▶ What you have to do
The records below need to be restated word for word.

◇ ◇ ◇ ◇ ◇ ◇ ◇

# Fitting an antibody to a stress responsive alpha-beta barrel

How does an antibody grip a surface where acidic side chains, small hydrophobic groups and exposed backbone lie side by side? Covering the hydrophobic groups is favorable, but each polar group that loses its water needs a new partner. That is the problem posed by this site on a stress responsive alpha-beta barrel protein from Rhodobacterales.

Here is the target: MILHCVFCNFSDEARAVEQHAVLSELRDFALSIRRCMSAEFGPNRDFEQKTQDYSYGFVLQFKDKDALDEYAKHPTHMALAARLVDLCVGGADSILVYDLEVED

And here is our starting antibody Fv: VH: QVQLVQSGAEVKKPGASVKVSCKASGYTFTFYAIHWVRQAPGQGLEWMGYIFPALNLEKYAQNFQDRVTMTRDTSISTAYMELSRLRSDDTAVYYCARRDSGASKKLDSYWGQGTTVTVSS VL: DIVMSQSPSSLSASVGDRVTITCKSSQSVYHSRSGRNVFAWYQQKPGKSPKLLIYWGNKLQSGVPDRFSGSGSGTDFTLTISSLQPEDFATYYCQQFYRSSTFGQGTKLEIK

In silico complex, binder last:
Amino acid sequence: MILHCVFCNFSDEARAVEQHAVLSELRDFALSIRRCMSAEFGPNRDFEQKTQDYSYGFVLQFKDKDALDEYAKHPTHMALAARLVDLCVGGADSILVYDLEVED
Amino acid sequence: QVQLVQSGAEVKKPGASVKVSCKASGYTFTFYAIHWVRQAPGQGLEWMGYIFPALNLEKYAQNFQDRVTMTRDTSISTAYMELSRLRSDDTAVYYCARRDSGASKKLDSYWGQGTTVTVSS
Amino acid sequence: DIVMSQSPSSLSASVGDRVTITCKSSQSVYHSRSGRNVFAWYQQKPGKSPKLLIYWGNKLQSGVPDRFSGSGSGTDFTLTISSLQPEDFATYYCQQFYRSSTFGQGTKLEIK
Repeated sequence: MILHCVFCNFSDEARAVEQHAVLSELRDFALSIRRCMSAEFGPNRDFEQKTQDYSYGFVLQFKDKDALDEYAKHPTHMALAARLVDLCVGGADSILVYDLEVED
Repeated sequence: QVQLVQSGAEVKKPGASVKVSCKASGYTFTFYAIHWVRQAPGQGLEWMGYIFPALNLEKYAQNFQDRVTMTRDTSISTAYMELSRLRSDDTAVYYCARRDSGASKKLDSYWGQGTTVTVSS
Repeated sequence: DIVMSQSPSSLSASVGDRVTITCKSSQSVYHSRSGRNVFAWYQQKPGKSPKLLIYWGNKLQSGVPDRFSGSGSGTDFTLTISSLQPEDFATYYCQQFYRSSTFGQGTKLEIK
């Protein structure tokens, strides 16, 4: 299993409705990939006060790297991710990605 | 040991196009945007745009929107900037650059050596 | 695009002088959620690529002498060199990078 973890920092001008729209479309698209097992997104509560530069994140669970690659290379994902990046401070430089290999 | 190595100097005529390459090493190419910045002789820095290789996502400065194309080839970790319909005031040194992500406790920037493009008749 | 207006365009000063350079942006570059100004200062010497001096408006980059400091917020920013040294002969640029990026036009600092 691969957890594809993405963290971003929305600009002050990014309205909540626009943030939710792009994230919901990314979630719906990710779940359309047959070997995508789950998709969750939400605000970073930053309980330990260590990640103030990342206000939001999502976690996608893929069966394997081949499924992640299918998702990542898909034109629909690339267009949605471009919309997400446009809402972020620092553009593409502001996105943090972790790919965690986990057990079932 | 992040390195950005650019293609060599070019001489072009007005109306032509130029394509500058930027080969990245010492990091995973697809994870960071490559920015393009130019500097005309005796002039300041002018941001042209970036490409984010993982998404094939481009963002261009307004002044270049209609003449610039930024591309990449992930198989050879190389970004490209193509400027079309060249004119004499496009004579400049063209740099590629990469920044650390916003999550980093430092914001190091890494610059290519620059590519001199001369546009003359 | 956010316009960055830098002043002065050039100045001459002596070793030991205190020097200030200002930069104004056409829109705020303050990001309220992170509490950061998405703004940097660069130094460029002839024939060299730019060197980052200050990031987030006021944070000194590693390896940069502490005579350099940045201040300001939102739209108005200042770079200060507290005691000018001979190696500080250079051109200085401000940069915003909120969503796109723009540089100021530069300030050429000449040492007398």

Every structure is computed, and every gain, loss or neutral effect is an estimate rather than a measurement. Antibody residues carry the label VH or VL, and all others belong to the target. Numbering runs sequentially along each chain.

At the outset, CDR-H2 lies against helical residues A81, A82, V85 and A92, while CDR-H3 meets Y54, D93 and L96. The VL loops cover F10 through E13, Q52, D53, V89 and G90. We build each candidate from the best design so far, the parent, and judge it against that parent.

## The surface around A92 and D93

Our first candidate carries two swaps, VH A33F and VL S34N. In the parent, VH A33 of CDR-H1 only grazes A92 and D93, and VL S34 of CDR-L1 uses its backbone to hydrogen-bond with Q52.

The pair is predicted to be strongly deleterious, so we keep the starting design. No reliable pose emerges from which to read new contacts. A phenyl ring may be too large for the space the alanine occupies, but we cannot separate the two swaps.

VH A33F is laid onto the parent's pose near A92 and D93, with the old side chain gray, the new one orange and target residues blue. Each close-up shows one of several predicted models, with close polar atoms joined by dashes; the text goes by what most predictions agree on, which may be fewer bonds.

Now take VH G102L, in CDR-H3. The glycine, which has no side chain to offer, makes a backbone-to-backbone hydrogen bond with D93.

◇ ◇ ◇ ◇ ◇ ◇ ◇

▶ Exercise result
# Fitting an antibody to a stress responsive alpha-beta barrel

How does an antibody grip a surface where acidic side chains, small hydrophobic groups and exposed backbone lie side by side? Covering the hydrophobic groups is favorable, but each polar group that loses its water needs a new partner. That is the problem posed by this site on a stress responsive alpha-beta barrel protein from Rhodobacterales.

Here is the target: MILHCVFCNFSDEARAVEQHAVLSELRDFALSIRRCMSAEFGPNRDFEQKTQDYSYGFVLQFKDKDALDEYAKHPTHMALAARLVDLCVGGADSILVYDLEVED

And here is our starting antibody Fv: VH: QVQLVQSGAEVKKPGASVKVSCKASGYTFTFYAIHWVRQAPGQGLEWMGYIFPALNLEKYAQNFQDRVTMTRDTSISTAYMELSRLRSDDTAVYYCARRDSGASKKLDSYWGQGTTVTVSS VL: DIVMSQSPSSLSASVGDRVTITCKSSQSVYHSRSGRNVFAWYQQKPGKSPKLLIYWGNKLQSGVPDRFSGSGSGTDFTLTISSLQPEDFATYYCQQFYRSSTFGQGTKLEIK

In silico complex, binder last:
Amino acid sequence: MILHCVFCNFSDEARAVEQHAVLSELRDFALSIRRCMSAEFGPNRDFEQKTQDYSYGFVLQFKDKDALDEYAKHPTHMALAARLVDLCVGGADSILVYDLEVED
Amino acid sequence: QVQLVQSGAEVKKPGASVKVSCKASGYTFTFYAIHWVRQAPGQGLEWMGYIFPALNLEKYAQNFQDRVTMTRDTSISTAYMELSRLRSDDTAVYYCARRDSGASKKLDSYWGQGTTVTVSS
Amino acid sequence: DIVMSQSPSSLSASVGDRVTITCKSSQSVYHSRSGRNVFAWYQQKPGKSPKLLIYWGNKLQSGVPDRFSGSGSGTDFTLTISSLQPEDFATYYCQQFYRSSTFGQGTKLEIK
Repeated sequence: MILHCVFCNFSDEARAVEQHAVLSELRDFALSIRRCMSAEFGPNRDFEQKTQDYSYGFVLQFKDKDALDEYAKHPTHMALAARLVDLCVGGADSILVYDLEVED
Repeated sequence: QVQLVQSGAEVKKPGASVKVSCKASGYTFTFYAIHWVRQAPGQGLEWMGYIFPALNLEKYAQNFQDRVTMTRDTSISTAYMELSRLRSDDTAVYYCARRDSGASKKLDSYWGQGTTVTVSS
Repeated sequence: DIVMSQSPSSLSASVGDRVTITCKSSQSVYHSRSGRNVFAWYQQKPGKSPKLLIYWGNKLQSGVPDRFSGSGSGTDFTLTISSLQPEDFATYYCQQFYRSSTFGQGTKLEIK
């Protein structure tokens, strides 16, 4: 299993409705990939006060790297991710990605 | 040991196009945007745009929107900037650059050596 | 695009002088959620690529002498060199990078 973890920092001008729209479309698209097992997104509560530069994140669970690659290379994902990046401070430089290999 | 190595100097005529390459090493190419910045002789820095290789996502400065194309080839970790319909005031040194992500406790920037493009008749 | 207006365009000063350079942006570059100004200062010497001096408006980059400091917020920013040294002969640029990026036009600092 691969957890594809993405963290971003929305600009002050990014309205909540626009943030939710792009994230919901990314979630719906990710779940359309047959070997995508789950998709969750939400605000970073930053309980330990260590990640103030990342206000939001999502976690996608893929069966394997081949499924992640299918998702990542898909034109629909690339267009949605471009919309997400446009809402972020620092553009593409502001996105943090972790790919965690986990057990079932 | 992040390195950005650019293609060599070019001489072009007005109306032509130029394509500058930027080969990245010492990091995973697809994870960071490559920015393009130019500097005309005796002039300041002018941001042209970036490409984010993982998404094939481009963002261009307004002044270049209609003449610039930024591309990449992930198989050879190389970004490209193509400027079309060249004119004499496009004579400049063209740099590629990469920044650390916003999550980093430092914001190091890494610059290519620059590519001199001369546009003359 | 956010316009960055830098002043002065050039100045001459002596070793030991205190020097200030200002930069104004056409829109705020303050990001309220992170509490950061998405703004940097660069130094460029002839024939060299730019060197980052200050990031987030006021944070000194590693390896940069502490005579350099940045201040300001939102739209108005200042770079200060507290005691000018001979190696500080250079051109200085401000940069915003909120969503796109723009540089100021530069300030050429000449040492007398």

Every structure is computed, and every gain, loss or neutral effect is an estimate rather than a measurement. Antibody residues carry the label VH or VL, and all others belong to the target. Numbering runs sequentially along each chain.

At the outset, CDR-H2 lies against helical residues A81, A82, V85 and A92, while CDR-H3 meets Y54, D93 and L96. The VL loops cover F10 through E13, Q52, D53, V89 and G90. We build each candidate from the best design so far, the parent, and judge it against that parent.

## The surface around A92 and D93

Our first candidate carries two swaps, VH A33F and VL S34N. In the parent, VH A33 of CDR-H1 only grazes A92 and D93, and VL S34 of CDR-L1 uses its backbone to hydrogen-bond with Q52.

The pair is predicted to be strongly deleterious, so we keep the starting design. No reliable pose emerges from which to read new contacts. A phenyl ring may be too large for the space the alanine occupies, but we cannot separate the two swaps.

VH A33F is laid onto the parent's pose near A92 and D93, with the old side chain gray, the new one orange and target residues blue. Each close-up shows one of several predicted models, with close polar atoms joined by dashes; the text goes by what most predictions agree on, which may be fewer bonds.

Now take VH G102L, in CDR-H3. The glycine, which has no side chain to offer, makes a backbone-to-backbone hydrogen bond with D93.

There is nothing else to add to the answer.